Однажды, когда он сидел у меня во дворе и со скучающим видом   показывал карточные фокусы, пришла наша ватажка. Завидев Сашку, девочки сбились у ворот, засмущались, стали прятаться друг за друга и хихикать. Алка, хоть и старшая (ей на ту пору уже двенадцать исполнилось), тоже покраснела, но подошла к нам. Сашка сразу ожил, расфуфырился, принялся дурашливо шутить и выделывать кренделя с картами. Увлеченная представлением подтянулась малышня, не сводила зачарованных очей с невиданного искусника. Так и познакомились.
Сначала всё шло как обычно. Только Сашка теперь ходил с нами. Само собой, лидерство в ватажке перешло к нему. Алка, на правах королевы, не отходила от нового короля, выполняла поручения, покрикивала на ослушавшихся подданных, в том числе на меня.
Я обижался, но терпел. Кроме них мне не было с кем играть. Несколько раз мы вместе ходили купаться и за черникой в лес, только я чувствовал, что отношение ко мне поменялось.
Девочки меня уже не любили, заворожено смотрели на Сашку. А он, гад, подло этим пользовался: в воде брызгался с ними, топил и щипал, а они, дурочки, не обижались, визжали от удовольствия и сами на него бросались.

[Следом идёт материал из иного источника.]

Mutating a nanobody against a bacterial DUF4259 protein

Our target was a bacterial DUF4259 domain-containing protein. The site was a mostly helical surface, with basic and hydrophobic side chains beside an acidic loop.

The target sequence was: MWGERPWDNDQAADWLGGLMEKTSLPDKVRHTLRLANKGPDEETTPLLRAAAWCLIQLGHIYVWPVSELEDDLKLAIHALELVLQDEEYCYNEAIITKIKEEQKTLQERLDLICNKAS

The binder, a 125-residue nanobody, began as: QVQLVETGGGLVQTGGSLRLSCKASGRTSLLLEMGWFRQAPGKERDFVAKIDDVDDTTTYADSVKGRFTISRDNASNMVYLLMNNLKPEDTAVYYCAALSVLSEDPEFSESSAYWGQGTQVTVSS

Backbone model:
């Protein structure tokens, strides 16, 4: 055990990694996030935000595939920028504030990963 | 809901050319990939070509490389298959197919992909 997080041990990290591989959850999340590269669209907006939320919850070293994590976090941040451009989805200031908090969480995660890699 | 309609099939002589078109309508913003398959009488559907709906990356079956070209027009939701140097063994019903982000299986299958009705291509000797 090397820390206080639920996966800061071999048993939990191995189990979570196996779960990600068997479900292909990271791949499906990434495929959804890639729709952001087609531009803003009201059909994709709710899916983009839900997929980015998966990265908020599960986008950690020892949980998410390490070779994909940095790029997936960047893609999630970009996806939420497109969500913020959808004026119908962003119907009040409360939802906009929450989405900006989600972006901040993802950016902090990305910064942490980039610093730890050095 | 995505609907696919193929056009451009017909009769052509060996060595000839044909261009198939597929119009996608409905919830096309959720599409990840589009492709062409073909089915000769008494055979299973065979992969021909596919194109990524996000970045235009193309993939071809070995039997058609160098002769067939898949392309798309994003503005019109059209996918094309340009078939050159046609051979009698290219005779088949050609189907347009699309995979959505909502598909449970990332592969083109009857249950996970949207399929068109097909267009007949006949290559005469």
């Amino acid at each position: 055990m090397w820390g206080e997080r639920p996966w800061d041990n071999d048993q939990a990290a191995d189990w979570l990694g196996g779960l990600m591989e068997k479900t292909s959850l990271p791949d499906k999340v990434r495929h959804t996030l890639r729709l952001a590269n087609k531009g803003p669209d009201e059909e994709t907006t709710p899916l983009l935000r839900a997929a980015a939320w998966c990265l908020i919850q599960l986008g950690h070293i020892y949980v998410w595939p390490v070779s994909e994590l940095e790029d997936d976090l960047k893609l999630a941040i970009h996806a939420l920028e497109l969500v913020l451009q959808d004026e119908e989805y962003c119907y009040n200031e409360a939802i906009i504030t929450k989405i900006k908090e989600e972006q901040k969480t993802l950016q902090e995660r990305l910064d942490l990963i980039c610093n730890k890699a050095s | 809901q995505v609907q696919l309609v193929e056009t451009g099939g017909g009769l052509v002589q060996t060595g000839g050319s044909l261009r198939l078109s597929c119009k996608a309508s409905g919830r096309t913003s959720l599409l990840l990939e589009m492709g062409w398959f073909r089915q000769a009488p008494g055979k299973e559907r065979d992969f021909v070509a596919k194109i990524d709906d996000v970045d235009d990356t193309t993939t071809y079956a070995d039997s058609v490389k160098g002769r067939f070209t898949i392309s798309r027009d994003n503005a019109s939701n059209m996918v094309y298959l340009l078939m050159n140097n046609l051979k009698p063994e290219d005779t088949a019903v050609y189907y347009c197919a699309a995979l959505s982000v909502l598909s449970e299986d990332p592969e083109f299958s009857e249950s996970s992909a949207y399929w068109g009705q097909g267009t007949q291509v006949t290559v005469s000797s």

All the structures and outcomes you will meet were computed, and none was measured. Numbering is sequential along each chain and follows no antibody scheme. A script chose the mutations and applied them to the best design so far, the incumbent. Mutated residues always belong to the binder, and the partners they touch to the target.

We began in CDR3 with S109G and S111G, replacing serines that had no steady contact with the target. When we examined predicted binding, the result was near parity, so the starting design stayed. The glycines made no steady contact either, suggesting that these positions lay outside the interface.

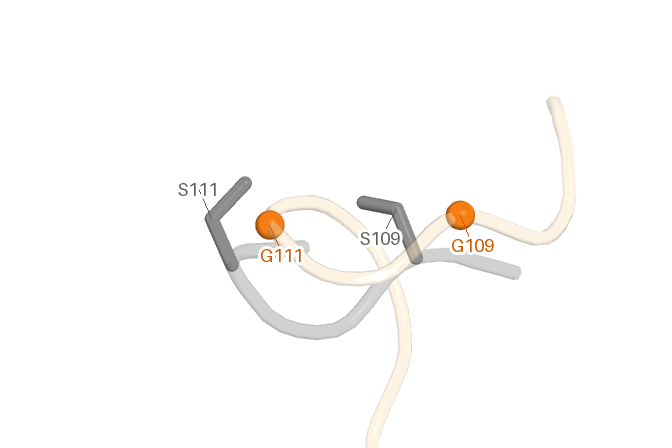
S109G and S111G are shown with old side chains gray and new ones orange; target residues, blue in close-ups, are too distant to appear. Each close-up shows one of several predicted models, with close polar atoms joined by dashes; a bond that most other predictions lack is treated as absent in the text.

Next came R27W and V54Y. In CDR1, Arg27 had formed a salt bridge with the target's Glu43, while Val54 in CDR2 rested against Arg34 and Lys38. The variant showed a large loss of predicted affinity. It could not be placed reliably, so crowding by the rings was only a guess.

Когда мы, накупавшись и утомившись, падали на берегу отдыхать, неверные мои подружки липли к Сашке, как мухи к липучке, что у бабушки в веранде висела. Прилипали. Алка всегда первой. Сашка обкладывался ими, как куклами, больно щекотал, душил, жалил ножки и животики крапивой, проверяя, кто дольше выдержит, а они терпели, визгливо хохотали.
Я замечал, что во время мучений у Сашки в синих плавках надувается большой горб и мне становилось противно, потому что и у меня внизу зудело, тоже наливалось, но на меня никто не обращал внимания, как раньше. Я сидел в сторонке сам, обсыхал. Было очень обидно и хотелось плакать.

Этим и закончилось. Каждому из нашей ватажки запретили играть и даже встречаться друг с другом. Маринка, правда, пару раз прибегала, пока её мамка была на работе, а мой дед с бабкой на огороде. Мы крадучись залазили на сено, суетливо целовались-трогались, и также крадучись разбегались. 
В конце лета меня увезли в Городок, в школу. Больше к родителям отца на каникулы не ездил. Мать запретила.